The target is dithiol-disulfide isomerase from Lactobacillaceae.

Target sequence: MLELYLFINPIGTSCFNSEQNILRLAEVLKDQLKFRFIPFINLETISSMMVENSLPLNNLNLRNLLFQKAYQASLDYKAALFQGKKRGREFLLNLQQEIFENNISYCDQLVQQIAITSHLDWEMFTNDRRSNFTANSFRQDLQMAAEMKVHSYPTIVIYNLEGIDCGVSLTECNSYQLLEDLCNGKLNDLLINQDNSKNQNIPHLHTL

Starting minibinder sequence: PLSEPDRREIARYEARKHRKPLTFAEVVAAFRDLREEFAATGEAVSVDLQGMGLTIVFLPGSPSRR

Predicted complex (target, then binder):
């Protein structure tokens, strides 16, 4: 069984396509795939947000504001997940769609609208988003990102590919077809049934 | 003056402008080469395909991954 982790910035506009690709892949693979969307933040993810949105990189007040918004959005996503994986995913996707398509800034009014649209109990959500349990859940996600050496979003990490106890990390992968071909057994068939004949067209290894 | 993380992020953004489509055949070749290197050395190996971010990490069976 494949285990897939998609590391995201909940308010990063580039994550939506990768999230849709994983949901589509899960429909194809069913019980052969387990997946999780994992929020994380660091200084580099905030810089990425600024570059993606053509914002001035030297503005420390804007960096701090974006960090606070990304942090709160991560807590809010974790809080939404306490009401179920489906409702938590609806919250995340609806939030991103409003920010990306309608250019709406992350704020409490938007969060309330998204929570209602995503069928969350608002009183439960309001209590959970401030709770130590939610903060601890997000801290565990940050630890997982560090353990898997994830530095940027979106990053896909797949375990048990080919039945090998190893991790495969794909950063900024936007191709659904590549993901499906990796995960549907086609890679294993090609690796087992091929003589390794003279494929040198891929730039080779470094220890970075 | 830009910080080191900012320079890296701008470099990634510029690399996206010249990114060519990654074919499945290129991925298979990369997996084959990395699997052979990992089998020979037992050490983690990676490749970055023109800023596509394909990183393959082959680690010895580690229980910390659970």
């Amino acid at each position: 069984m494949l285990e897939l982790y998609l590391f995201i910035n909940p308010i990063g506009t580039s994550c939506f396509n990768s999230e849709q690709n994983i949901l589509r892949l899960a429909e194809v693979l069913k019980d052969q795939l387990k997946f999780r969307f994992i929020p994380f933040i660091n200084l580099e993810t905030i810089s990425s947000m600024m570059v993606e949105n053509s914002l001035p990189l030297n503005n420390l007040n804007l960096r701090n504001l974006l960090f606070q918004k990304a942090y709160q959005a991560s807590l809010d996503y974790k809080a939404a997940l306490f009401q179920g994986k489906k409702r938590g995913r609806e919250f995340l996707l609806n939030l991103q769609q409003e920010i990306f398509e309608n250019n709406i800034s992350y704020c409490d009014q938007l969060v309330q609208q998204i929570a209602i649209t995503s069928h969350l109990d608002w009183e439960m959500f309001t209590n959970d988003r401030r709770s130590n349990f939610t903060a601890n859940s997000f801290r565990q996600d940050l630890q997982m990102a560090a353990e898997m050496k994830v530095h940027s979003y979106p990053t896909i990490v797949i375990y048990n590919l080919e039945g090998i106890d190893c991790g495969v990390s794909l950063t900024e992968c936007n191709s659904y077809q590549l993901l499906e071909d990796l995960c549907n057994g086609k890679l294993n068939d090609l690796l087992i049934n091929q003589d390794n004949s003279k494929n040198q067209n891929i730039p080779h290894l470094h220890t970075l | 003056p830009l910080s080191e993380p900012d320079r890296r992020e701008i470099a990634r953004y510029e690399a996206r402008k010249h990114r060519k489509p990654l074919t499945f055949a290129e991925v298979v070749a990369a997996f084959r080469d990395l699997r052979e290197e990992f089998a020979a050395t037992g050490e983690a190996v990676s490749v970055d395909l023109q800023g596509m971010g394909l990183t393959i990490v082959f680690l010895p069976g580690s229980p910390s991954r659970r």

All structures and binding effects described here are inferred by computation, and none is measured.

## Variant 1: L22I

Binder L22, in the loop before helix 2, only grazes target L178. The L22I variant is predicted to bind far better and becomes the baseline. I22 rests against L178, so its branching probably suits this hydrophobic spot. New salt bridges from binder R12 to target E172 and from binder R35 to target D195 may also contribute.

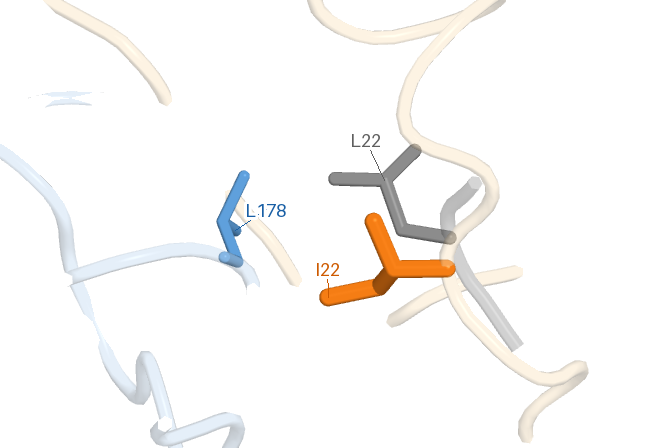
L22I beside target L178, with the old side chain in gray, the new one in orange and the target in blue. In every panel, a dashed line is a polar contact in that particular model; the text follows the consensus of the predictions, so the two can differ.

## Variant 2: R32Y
____________
» What you will do
The images are to be left out; every line above should be set down exactly.

» Output
The target is dithiol-disulfide isomerase from Lactobacillaceae.

Target sequence: MLELYLFINPIGTSCFNSEQNILRLAEVLKDQLKFRFIPFINLETISSMMVENSLPLNNLNLRNLLFQKAYQASLDYKAALFQGKKRGREFLLNLQQEIFENNISYCDQLVQQIAITSHLDWEMFTNDRRSNFTANSFRQDLQMAAEMKVHSYPTIVIYNLEGIDCGVSLTECNSYQLLEDLCNGKLNDLLINQDNSKNQNIPHLHTL

Starting minibinder sequence: PLSEPDRREIARYEARKHRKPLTFAEVVAAFRDLREEFAATGEAVSVDLQGMGLTIVFLPGSPSRR

Predicted complex (target, then binder):
């Protein structure tokens, strides 16, 4: 069984396509795939947000504001997940769609609208988003990102590919077809049934 | 003056402008080469395909991954 982790910035506009690709892949693979969307933040993810949105990189007040918004959005996503994986995913996707398509800034009014649209109990959500349990859940996600050496979003990490106890990390992968071909057994068939004949067209290894 | 993380992020953004489509055949070749290197050395190996971010990490069976 494949285990897939998609590391995201909940308010990063580039994550939506990768999230849709994983949901589509899960429909194809069913019980052969387990997946999780994992929020994380660091200084580099905030810089990425600024570059993606053509914002001035030297503005420390804007960096701090974006960090606070990304942090709160991560807590809010974790809080939404306490009401179920489906409702938590609806919250995340609806939030991103409003920010990306309608250019709406992350704020409490938007969060309330998204929570209602995503069928969350608002009183439960309001209590959970401030709770130590939610903060601890997000801290565990940050630890997982560090353990898997994830530095940027979106990053896909797949375990048990080919039945090998190893991790495969794909950063900024936007191709659904590549993901499906990796995960549907086609890679294993090609690796087992091929003589390794003279494929040198891929730039080779470094220890970075 | 830009910080080191900012320079890296701008470099990634510029690399996206010249990114060519990654074919499945290129991925298979990369997996084959990395699997052979990992089998020979037992050490983690990676490749970055023109800023596509394909990183393959082959680690010895580690229980910390659970």
């Amino acid at each position: 069984m494949l285990e897939l982790y998609l590391f995201i910035n909940p308010i990063g506009t580039s994550c939506f396509n990768s999230e849709q690709n994983i949901l589509r892949l899960a429909e194809v693979l069913k019980d052969q795939l387990k997946f999780r969307f994992i929020p994380f933040i660091n200084l580099e993810t905030i810089s990425s947000m600024m570059v993606e949105n053509s914002l001035p990189l030297n503005n420390l007040n804007l960096r701090n504001l974006l960090f606070q918004k990304a942090y709160q959005a991560s807590l809010d996503y974790k809080a939404a997940l306490f009401q179920g994986k489906k409702r938590g995913r609806e919250f995340l996707l609806n939030l991103q769609q409003e920010i990306f398509e309608n250019n709406i800034s992350y704020c409490d009014q938007l969060v309330q609208q998204i929570a209602i649209t995503s069928h969350l109990d608002w009183e439960m959500f309001t209590n959970d988003r401030r709770s130590n349990f939610t903060a601890n859940s997000f801290r565990q996600d940050l630890q997982m990102a560090a353990e898997m050496k994830v530095h940027s979003y979106p990053t896909i990490v797949i375990y048990n590919l080919e039945g090998i106890d190893c991790g495969v990390s794909l950063t900024e992968c936007n191709s659904y077809q590549l993901l499906e071909d990796l995960c549907n057994g086609k890679l294993n068939d090609l690796l087992i049934n091929q003589d390794n004949s003279k494929n040198q067209n891929i730039p080779h290894l470094h220890t970075l | 003056p830009l910080s080191e993380p900012d320079r890296r992020e701008i470099a990634r953004y510029e690399a996206r402008k010249h990114r060519k489509p990654l074919t499945f055949a290129e991925v298979v070749a990369a997996f084959r080469d990395l699997r052979e290197e990992f089998a020979a050395t037992g050490e983690a190996v990676s490749v970055d395909l023109q800023g596509m971010g394909l990183t393959i990490v082959f680690l010895p069976g580690s229980p910390s991954r659970r």

All structures and binding effects described here are inferred by computation, and none is measured.

## Variant 1: L22I

Binder L22, in the loop before helix 2, only grazes target L178. The L22I variant is predicted to bind far better and becomes the baseline. I22 rests against L178, so its branching probably suits this hydrophobic spot. New salt bridges from binder R12 to target E172 and from binder R35 to target D195 may also contribute.

L22I beside target L178, with the old side chain in gray, the new one in orange and the target in blue. In every panel, a dashed line is a polar contact in that particular model; the text follows the consensus of the predictions, so the two can differ.

## Variant 2: R32Y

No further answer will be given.